Every so often, when I criticize a work, I get a response of “OMG! It’s JUST a STORY!”. Last week, someone on Twitter told me I needed to learn the difference between reality and fiction (sadly, I was talking about politicians saying silly things in public and I’m pretty sure they’re real).
Yes. It’s just a story and no actual people are harmed in the creation of a work of fiction. However, the story itself can harm people. Misrepresentation causes direct harm.
Stories are how humans understand and communicate their world. When my husband, Bryan, gives his workshop on Digital Storytelling, he asks the audience, “What is a story?”. There is always a flurry of answers, but when he asks, “What is NOT a story?” the room goes silent.
It is very hard to find any human communication that doesn’t have an element of narrative running through it. Our very identities are held together by something called “narrative memory”. Every time we tell a story, the memory gets re-encoded. That’s one reason (they think) that talk therapy works for dealing with trauma. If you tell the story in a safe situation, to a safe person, the memories might still be strong, but talking about it shifts the emotions to something tolerable. The people at most risk for things like PTSD are those who are unable to share their stories.
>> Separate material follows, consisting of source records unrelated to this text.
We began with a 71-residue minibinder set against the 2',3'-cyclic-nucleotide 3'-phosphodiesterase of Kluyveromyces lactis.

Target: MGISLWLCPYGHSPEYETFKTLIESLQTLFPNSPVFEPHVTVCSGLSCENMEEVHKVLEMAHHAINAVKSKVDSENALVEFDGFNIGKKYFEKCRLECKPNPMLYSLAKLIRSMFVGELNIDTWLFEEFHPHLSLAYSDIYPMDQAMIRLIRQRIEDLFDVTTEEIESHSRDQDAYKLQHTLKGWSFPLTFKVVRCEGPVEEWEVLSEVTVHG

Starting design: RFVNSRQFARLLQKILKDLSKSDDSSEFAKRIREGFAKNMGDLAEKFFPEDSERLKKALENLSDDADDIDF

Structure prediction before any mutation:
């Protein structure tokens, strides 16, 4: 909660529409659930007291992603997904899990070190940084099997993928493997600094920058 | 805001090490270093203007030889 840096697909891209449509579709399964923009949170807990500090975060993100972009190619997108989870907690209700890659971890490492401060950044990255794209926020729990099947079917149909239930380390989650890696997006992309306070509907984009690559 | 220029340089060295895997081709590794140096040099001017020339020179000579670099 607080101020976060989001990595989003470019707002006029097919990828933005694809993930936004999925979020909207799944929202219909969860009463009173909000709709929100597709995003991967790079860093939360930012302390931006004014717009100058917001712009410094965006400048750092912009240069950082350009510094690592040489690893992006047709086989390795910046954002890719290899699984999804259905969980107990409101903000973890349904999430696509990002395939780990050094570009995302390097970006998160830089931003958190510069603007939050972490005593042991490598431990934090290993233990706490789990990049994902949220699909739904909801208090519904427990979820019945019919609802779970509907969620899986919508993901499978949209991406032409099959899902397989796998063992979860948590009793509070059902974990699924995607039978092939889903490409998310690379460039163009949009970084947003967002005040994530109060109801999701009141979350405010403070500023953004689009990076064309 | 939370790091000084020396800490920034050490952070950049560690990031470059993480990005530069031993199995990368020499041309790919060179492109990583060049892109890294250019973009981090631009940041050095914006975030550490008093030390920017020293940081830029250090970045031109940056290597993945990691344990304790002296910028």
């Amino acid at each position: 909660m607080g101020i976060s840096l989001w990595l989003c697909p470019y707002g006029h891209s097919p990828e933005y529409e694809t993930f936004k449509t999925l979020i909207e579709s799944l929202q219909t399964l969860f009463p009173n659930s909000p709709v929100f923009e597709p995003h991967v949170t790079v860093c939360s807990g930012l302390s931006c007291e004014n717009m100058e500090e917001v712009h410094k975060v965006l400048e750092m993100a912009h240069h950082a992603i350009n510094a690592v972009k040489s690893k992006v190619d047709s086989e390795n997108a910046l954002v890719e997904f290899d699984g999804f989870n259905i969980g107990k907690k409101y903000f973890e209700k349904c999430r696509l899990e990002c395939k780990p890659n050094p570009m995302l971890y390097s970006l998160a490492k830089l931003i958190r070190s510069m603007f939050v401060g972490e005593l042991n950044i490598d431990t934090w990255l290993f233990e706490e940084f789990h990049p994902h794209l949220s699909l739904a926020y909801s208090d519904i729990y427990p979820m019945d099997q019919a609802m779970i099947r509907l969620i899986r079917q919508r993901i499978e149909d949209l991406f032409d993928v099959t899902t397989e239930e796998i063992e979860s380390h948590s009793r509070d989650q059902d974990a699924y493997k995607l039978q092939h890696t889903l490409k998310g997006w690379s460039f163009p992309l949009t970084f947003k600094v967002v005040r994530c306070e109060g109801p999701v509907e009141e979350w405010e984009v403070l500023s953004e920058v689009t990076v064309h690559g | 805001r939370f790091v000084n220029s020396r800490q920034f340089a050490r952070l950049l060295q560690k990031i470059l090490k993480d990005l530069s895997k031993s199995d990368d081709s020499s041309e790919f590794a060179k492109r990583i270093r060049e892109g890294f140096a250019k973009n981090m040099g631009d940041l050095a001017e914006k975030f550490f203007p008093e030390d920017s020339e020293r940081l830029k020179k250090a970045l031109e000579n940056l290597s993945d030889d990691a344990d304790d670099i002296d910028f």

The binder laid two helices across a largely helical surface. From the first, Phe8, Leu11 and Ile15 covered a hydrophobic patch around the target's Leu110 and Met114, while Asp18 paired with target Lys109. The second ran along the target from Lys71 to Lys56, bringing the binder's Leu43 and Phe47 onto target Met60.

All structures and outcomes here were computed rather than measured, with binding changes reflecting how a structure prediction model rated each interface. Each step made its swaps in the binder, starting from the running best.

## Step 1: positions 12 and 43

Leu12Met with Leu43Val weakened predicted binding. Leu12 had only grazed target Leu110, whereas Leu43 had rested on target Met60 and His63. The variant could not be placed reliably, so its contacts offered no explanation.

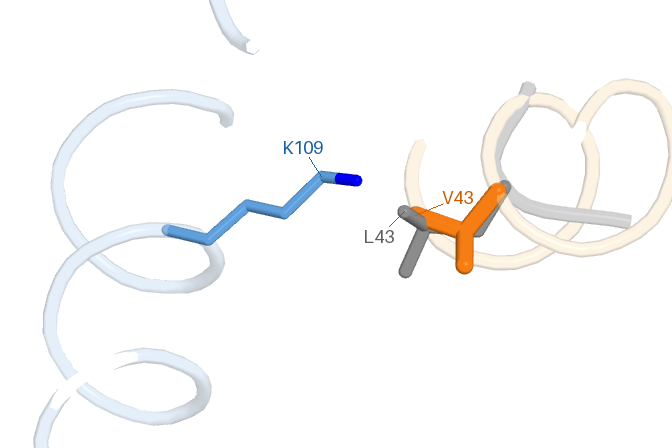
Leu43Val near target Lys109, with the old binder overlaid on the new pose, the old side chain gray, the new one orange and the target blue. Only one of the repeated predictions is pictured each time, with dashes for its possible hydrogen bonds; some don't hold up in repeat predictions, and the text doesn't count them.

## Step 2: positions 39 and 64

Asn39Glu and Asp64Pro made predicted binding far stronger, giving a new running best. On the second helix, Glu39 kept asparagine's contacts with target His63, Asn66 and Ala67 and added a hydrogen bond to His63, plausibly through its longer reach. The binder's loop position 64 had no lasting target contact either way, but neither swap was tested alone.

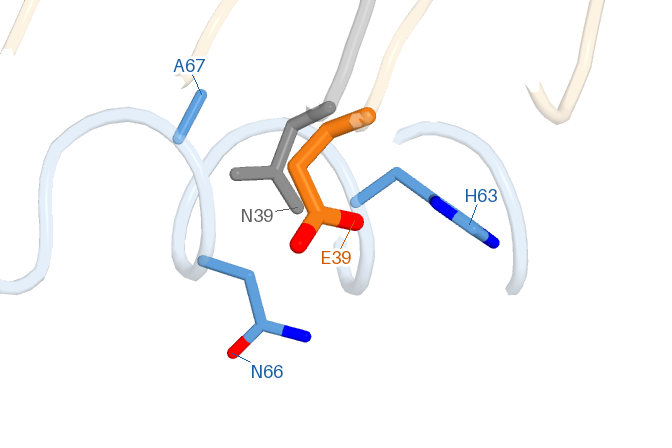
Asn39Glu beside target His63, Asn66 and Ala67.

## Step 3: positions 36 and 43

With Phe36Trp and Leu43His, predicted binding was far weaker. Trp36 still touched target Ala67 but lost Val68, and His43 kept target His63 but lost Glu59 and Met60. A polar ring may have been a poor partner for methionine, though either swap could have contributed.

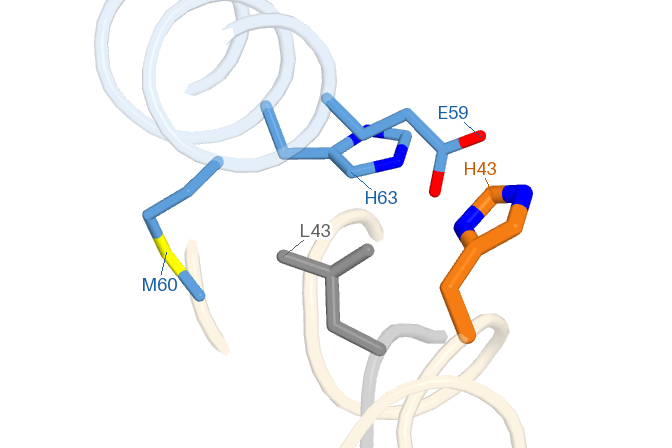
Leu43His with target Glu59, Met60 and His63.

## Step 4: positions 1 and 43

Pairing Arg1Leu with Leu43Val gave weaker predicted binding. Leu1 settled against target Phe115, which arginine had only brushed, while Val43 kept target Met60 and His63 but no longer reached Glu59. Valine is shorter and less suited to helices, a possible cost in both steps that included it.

If you want to persuade a person, don’t tell them the facts of your argument. When people are confronted with evidence that they are wrong, they tend to dig in their heels and outright dismiss said facts. If you want to persuade someone, tell them a story.
Whether the story is fiction or fact, our brains process the information the same way. We have a filter that picks many elements as “imaginary”, but that is entirely based on our experience in the world and the other narratives we have learned. For instance; by adolescence most kids understand that action movie physics are not real, that helmets are good ideas, that they can’t jump off the roof. But, only because adults TELL THEM STORIES. Often in the form of parental parables that generally include some poor schmo getting hurt/killed by doing some ill advised stunt.
We understand that the monster in the movie isn’t real. But only because our own experience and other narratives we have read/watched/heard tells us it is so. Nothing in the world is self evident.
This is why representation is so important. As I’ve noted before, sometimes writers do people a grave disservice in their efforts to jack up story tension, get cheap laughs, jerk some tears, or get readers invested in a character by misrepresenting either the character themselves OR the character’s emotions/reactions.
Sometimes this is out of ignorance. Sometimes laziness. Unfortunately, this has real world implications. If we don’t have personal experience with something, we MUST base our conclusions on the narratives we have heard.
There are narrative tropes out there that cause havoc in the lives of real people. Rape victims are often disbelieved because they act differently to what we’ve seen in fiction. So, while we KNOW Game of Thrones or Law and Order:SVU is “just” fiction, if we have never been raped, or talked in depth with many rape victims, our understanding of how rape victims act is shaped by these narratives.
The same goes for disability. There are the “Disability is worse than death” narratives, there are the “Supercrip” narratives, there are the “disabled people make great friends (but never lovers)” narratives. There are damned few narratives that just have a disabled person living their lives like everyone else.
I’ve been very saddened by how JK Rowling has handled her writing about magic in the Americas. Unfortunately, she is reiterating the narrative that the Europeans civilized the savages and taught them to improve their magic. In all likelihood, she is unaware of the accepted belief among historians that the Native American Nations were decimated by disease, not conquered by a superior force. I’m saddened because one phone call, or even a glance at Wikipedia could have headed the whole controversy off.
I’m also annoyed by the fans crying “It’s JUST fiction!” This, from the fandom who will jump all over people who spell McGonogoll differently than JKR does, don’t know the intricacies of the NHS or have British people eating pancakes for breakfast. But, I digress.
Someone asked me recently why I would bring the “trans* thing” up in my own work when it didn’t “add to the story.” I’m not sure what that means. I bring it up because I write about people and some people are trans*. Bailey is a lot of things and his gender identity is important to him, however, I don’t think that his gender identity is the only thing he wants to talk about.
I cannot say this enough. It is NEVER “just” a story.